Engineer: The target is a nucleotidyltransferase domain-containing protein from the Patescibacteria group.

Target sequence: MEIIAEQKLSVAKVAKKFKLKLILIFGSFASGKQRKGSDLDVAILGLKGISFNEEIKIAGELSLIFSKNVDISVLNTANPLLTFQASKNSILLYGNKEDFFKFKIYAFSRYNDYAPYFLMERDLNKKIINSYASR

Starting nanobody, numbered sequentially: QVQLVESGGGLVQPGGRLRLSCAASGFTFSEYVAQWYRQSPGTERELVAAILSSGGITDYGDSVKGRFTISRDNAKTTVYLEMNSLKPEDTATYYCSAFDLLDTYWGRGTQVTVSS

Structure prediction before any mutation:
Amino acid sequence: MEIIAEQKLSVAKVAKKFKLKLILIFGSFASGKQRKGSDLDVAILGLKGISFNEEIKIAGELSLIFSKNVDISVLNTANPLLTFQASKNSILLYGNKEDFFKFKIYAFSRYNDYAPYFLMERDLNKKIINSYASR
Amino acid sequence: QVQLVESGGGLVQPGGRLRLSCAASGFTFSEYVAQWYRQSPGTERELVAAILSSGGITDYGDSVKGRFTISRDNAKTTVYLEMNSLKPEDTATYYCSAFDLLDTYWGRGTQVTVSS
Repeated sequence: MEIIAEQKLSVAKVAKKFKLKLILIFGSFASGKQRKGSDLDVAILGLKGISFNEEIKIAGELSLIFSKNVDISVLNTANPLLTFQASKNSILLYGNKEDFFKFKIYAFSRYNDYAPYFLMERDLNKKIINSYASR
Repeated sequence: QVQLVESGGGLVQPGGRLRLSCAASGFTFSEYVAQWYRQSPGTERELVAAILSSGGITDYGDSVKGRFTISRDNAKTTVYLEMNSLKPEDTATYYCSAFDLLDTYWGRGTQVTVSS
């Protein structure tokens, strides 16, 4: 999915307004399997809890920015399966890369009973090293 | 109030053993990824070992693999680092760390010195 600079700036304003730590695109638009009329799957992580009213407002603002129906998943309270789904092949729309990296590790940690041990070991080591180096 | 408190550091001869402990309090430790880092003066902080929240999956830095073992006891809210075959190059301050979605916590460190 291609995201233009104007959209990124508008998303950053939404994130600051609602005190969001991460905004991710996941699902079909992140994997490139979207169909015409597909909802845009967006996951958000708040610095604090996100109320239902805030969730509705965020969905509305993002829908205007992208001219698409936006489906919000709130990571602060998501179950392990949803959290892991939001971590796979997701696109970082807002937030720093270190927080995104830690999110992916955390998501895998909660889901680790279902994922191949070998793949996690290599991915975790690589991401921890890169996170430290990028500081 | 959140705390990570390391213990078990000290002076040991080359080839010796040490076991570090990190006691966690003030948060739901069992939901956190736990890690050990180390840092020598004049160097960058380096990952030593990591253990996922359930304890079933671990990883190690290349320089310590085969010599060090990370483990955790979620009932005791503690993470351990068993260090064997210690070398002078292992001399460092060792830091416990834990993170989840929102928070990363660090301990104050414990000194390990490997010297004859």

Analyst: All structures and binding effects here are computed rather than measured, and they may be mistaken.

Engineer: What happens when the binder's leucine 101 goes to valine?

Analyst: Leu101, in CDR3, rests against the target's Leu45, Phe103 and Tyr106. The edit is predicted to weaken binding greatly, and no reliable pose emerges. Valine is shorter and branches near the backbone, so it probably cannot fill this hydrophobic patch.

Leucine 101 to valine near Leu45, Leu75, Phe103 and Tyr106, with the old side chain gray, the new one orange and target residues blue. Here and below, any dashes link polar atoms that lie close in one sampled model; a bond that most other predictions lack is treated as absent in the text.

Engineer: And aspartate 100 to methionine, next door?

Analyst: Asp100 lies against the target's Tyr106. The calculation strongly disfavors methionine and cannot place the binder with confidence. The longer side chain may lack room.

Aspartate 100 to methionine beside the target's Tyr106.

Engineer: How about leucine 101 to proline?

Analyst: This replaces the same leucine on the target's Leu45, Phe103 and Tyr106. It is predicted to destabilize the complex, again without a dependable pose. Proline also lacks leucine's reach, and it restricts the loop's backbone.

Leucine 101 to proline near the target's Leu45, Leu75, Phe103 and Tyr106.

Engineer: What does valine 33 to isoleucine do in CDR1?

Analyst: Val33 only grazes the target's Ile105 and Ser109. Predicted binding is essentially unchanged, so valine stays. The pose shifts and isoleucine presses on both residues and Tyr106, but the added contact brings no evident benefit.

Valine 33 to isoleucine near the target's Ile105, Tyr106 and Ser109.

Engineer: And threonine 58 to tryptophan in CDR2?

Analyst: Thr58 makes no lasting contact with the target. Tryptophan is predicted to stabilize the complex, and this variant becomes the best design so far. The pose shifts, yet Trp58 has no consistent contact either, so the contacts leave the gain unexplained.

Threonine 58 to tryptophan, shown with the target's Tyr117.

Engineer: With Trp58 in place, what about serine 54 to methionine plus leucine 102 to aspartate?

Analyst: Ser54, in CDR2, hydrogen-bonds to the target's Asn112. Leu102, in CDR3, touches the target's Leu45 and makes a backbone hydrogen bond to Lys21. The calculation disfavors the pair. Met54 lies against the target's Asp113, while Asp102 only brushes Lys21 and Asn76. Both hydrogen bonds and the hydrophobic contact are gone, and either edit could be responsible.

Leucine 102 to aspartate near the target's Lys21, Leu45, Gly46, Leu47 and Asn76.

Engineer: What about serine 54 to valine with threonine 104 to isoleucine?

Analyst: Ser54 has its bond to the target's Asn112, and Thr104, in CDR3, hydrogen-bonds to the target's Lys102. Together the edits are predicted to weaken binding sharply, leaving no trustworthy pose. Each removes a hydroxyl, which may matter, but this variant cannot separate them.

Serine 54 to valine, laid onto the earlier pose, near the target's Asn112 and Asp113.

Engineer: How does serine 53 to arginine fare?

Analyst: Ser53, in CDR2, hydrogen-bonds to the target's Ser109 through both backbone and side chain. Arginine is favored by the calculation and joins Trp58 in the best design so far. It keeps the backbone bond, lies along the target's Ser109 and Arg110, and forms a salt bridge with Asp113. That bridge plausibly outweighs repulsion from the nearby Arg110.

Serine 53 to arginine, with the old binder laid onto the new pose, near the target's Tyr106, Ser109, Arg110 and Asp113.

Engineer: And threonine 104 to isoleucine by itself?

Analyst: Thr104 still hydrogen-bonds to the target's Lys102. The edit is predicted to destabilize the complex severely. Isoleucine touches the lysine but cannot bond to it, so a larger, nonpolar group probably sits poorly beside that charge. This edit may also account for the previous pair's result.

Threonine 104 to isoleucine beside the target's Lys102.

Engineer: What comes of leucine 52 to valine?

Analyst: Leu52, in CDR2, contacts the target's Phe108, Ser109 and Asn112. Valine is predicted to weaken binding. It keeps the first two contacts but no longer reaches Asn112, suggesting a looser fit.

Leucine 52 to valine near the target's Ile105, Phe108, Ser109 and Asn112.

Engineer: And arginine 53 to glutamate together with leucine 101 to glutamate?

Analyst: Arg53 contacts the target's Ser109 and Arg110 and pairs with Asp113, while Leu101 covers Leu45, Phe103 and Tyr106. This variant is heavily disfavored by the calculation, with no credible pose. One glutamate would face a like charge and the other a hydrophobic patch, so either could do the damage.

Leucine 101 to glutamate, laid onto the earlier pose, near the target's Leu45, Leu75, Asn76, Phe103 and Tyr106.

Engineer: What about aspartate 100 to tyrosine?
————————
• WHAT TO WORK ON: Return each line of the material above that holds the string "laid".

• PROBLEM SOLUTION:
Serine 54 to valine, laid onto the earlier pose, near the target's Asn112 and Asp113.
Serine 53 to arginine, with the old binder laid onto the new pose, near the target's Tyr106, Ser109, Arg110 and Asp113.
Leucine 101 to glutamate, laid onto the earlier pose, near the target's Leu45, Leu75, Asn76, Phe103 and Tyr106.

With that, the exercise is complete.